Дождь утихал, а вскоре иссяк, и лишь один ветер все еще гулял по темным вершинам.
Васюта споро плел лапти и чуть слышно напевал. Иванка прислушался, но протяжные, грустные слова песни вязли в шуме костра.
— О чем ты?
— О чем? — глаза Васюты стали задумчивыми. — Мать, бывало, пела. Сестрицу ее ордынцы в полон свели. Послушай.
Васюта пел, а Иванке вдруг вспомнилась Василиса: добрая, ласковая, синеокая. Где она, что с ней, спрятал ли ее бортник Матвей?
Василиса!.. Родная, желанная. Вот в таком же летнем сосновом бору она когда-то голубила его, крепко целовала, жарко шептала: «Иванушка, милый… Как я ждала тебя».
«Теперь будем вместе, Василиса. Завтра заберу тебя в село. Свадьбу сыграем».

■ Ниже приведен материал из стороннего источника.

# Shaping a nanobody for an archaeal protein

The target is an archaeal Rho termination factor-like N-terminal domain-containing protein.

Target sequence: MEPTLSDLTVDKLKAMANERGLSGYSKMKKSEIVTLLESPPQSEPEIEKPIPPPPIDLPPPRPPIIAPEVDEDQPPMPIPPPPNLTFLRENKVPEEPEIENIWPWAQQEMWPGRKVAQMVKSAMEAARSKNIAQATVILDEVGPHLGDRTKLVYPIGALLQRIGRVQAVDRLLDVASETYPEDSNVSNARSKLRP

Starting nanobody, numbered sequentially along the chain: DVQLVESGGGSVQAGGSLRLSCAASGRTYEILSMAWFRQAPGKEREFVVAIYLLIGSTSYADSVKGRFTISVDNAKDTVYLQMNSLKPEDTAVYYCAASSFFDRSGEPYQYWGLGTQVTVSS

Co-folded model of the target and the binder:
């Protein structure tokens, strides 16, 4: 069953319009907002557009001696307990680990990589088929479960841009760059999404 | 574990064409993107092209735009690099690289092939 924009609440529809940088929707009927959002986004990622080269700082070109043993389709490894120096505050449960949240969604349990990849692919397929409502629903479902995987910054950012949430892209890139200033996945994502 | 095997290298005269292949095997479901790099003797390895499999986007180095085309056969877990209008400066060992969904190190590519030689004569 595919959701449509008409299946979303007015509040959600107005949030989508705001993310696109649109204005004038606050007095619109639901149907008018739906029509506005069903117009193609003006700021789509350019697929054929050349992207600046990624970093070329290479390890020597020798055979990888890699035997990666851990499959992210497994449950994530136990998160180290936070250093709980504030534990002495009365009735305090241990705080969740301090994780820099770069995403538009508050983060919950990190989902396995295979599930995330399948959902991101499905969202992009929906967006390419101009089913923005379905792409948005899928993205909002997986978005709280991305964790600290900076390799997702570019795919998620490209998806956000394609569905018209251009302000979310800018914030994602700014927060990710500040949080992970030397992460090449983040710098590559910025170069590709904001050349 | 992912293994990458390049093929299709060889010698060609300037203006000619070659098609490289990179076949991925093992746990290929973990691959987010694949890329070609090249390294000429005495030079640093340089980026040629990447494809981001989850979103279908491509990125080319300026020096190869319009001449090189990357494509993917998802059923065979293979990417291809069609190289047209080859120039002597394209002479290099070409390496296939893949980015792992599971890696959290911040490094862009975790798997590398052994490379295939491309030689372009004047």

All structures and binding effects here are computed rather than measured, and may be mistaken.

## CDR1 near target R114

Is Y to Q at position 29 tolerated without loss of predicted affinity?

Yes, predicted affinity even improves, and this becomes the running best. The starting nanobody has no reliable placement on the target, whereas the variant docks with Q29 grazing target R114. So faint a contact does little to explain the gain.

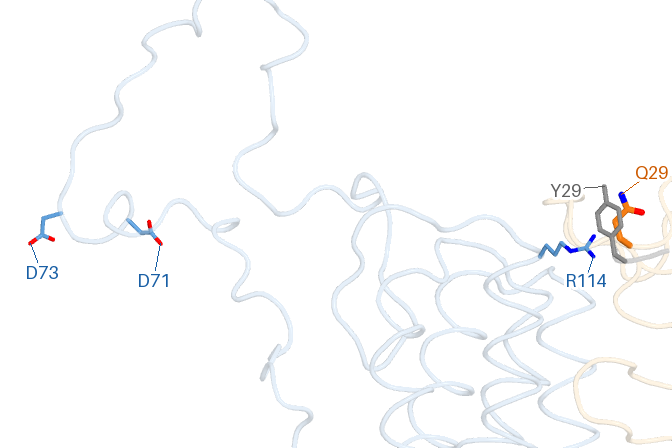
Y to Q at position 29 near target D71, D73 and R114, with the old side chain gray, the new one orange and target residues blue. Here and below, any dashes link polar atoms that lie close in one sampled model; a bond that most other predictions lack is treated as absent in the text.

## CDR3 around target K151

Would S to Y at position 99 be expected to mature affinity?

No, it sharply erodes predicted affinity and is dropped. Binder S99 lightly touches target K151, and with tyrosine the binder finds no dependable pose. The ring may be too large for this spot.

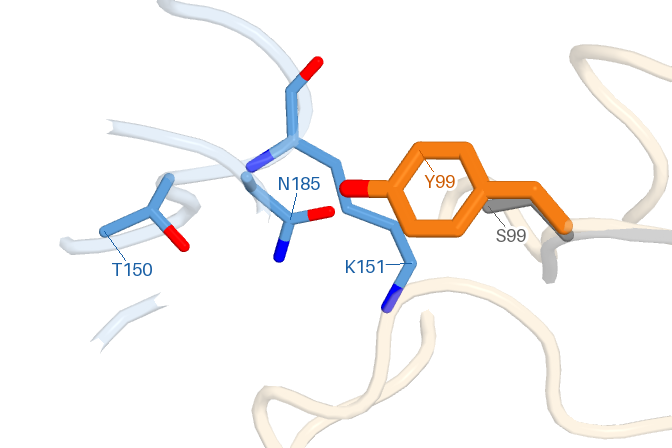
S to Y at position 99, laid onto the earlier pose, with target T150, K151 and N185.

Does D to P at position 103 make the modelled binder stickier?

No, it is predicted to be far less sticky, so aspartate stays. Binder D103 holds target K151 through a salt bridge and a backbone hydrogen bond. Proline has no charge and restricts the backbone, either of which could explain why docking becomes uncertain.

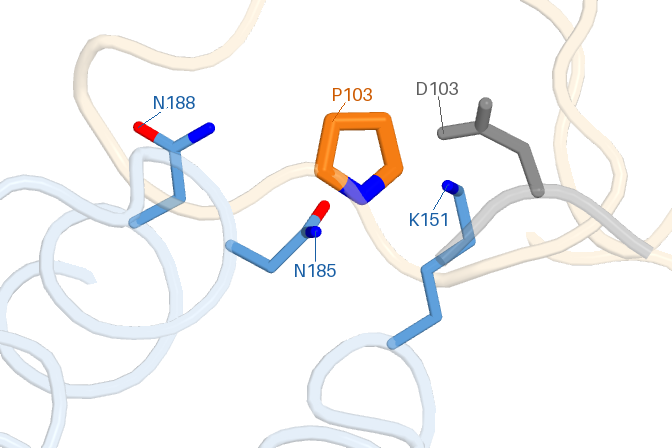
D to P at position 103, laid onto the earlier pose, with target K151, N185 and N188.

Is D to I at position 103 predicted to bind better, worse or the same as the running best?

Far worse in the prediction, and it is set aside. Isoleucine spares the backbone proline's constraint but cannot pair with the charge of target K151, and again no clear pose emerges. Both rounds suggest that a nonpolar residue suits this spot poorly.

Ликовал, полнился счастьем, благодарил судьбу, подарившую ему суженую. В Богородское возвращался веселый и радостный. А в селе поджидала беда…
Васюта кончил петь, помолчал, посмотрел на небо.
— Звезды проглянулись, погодью конец. Утро с солнцем будет, благодать, — молвил он бодро, стягивая задник лаптя.
— Как к Багрею угодил? На татя ты не схож.
— Э-э, тут долгий сказ. Знать, так богу было угодно. Но коль пытаешь, поведаю. Чего мне тебя таиться? Чую, нам с тобой, Иванка, одно сопутье торить. А ты лежи, глядишь, и соснешь под мою бывальщину…
Мужики на челнах раскидывали невод, а парни на берегу озоровали: кидали свайку, боролись. Но тут послышался зычный возглас:
— Невод тяни-и-и!
Парни кинулись к озеру, ухватились за аркан. Когда вынимали рыбу из мотни, на берегу появился церковный звонарь. Он подошел к Васюте.
— Старцы кличут.
— Пошто?
— О том не ведаю. Идем, парень.
Старцы дожидались в избе тиуна; сидели на лавках — дряхлые, согбенные, белоголовые. Васюта поясно поклонился.
— Звали, отцы?
Один из старцев, самый древний, с белой, как снег, бородой, опершись на посох, молвил:
— Духовный отец наш Паисий помре, осиротил Угожи, ушел ко господу. Неможно приходу без попа. Кому ныне о душе скорбящей поведать, кому справлять в храме требы?
— Неможно, Арефий. Скорбим! — дружно воскликнули старцы.